[DATA EXTRACT — start]

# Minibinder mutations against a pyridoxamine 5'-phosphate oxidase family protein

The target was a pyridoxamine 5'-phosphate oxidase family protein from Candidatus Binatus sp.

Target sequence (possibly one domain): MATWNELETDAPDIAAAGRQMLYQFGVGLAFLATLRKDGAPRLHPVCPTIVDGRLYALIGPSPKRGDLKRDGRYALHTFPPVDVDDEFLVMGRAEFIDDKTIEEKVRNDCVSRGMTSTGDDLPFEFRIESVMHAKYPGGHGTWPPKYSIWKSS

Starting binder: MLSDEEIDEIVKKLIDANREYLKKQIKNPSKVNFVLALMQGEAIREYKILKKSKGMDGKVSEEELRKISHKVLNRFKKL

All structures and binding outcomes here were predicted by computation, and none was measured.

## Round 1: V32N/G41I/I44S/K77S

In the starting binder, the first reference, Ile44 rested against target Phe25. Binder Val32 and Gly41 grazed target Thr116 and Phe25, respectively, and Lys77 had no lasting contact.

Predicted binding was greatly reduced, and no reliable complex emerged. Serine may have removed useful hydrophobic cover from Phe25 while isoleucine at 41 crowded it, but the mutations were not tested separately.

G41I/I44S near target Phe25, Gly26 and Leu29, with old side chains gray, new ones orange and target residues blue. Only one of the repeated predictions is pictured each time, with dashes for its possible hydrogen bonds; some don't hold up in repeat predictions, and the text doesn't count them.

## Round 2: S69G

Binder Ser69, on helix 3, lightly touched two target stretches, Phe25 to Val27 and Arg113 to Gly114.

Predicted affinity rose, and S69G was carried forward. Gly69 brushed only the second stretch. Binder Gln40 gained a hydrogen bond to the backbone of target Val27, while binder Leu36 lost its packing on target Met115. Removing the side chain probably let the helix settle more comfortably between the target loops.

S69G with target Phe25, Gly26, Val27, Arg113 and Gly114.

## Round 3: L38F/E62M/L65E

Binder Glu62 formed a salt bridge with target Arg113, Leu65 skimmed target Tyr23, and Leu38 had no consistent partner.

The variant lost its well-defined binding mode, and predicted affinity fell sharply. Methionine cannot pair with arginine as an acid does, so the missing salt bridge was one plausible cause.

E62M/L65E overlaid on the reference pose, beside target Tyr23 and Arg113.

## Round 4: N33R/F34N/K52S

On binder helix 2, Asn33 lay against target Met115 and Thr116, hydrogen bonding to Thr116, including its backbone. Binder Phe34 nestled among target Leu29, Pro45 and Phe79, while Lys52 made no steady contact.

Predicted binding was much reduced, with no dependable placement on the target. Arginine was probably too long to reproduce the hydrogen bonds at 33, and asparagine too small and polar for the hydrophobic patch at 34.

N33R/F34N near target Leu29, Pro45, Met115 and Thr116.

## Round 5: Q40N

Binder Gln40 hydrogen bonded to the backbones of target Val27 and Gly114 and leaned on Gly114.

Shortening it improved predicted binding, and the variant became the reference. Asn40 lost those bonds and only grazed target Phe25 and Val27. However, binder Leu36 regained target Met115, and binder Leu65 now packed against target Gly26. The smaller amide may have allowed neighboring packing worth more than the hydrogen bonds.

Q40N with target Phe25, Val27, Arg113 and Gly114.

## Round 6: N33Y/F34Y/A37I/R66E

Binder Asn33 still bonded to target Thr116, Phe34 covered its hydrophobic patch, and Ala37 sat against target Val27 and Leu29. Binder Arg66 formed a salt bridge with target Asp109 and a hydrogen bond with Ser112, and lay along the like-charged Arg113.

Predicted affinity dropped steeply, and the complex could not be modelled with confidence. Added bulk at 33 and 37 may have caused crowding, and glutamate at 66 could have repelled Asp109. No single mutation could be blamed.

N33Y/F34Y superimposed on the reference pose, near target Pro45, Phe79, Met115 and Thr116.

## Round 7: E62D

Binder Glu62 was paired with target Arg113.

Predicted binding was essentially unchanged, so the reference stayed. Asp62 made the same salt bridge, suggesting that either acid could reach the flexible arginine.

[DATA EXTRACT — finish]

WHAT TO PRODUCE ▸
Give back precisely the lines above that start at the line containing "N33R/F34N near target" and end at the line containing "Binder Glu62 was paired with target Arg113.", inclusive. No other lines belong in the output.

ANSWER BOX ▸
N33R/F34N near target Leu29, Pro45, Met115 and Thr116.

## Round 5: Q40N

Binder Gln40 hydrogen bonded to the backbones of target Val27 and Gly114 and leaned on Gly114.

Shortening it improved predicted binding, and the variant became the reference. Asn40 lost those bonds and only grazed target Phe25 and Val27. However, binder Leu36 regained target Met115, and binder Leu65 now packed against target Gly26. The smaller amide may have allowed neighboring packing worth more than the hydrogen bonds.

Q40N with target Phe25, Val27, Arg113 and Gly114.

## Round 6: N33Y/F34Y/A37I/R66E

Binder Asn33 still bonded to target Thr116, Phe34 covered its hydrophobic patch, and Ala37 sat against target Val27 and Leu29. Binder Arg66 formed a salt bridge with target Asp109 and a hydrogen bond with Ser112, and lay along the like-charged Arg113.

Predicted affinity dropped steeply, and the complex could not be modelled with confidence. Added bulk at 33 and 37 may have caused crowding, and glutamate at 66 could have repelled Asp109. No single mutation could be blamed.

N33Y/F34Y superimposed on the reference pose, near target Pro45, Phe79, Met115 and Thr116.

## Round 7: E62D

Binder Glu62 was paired with target Arg113.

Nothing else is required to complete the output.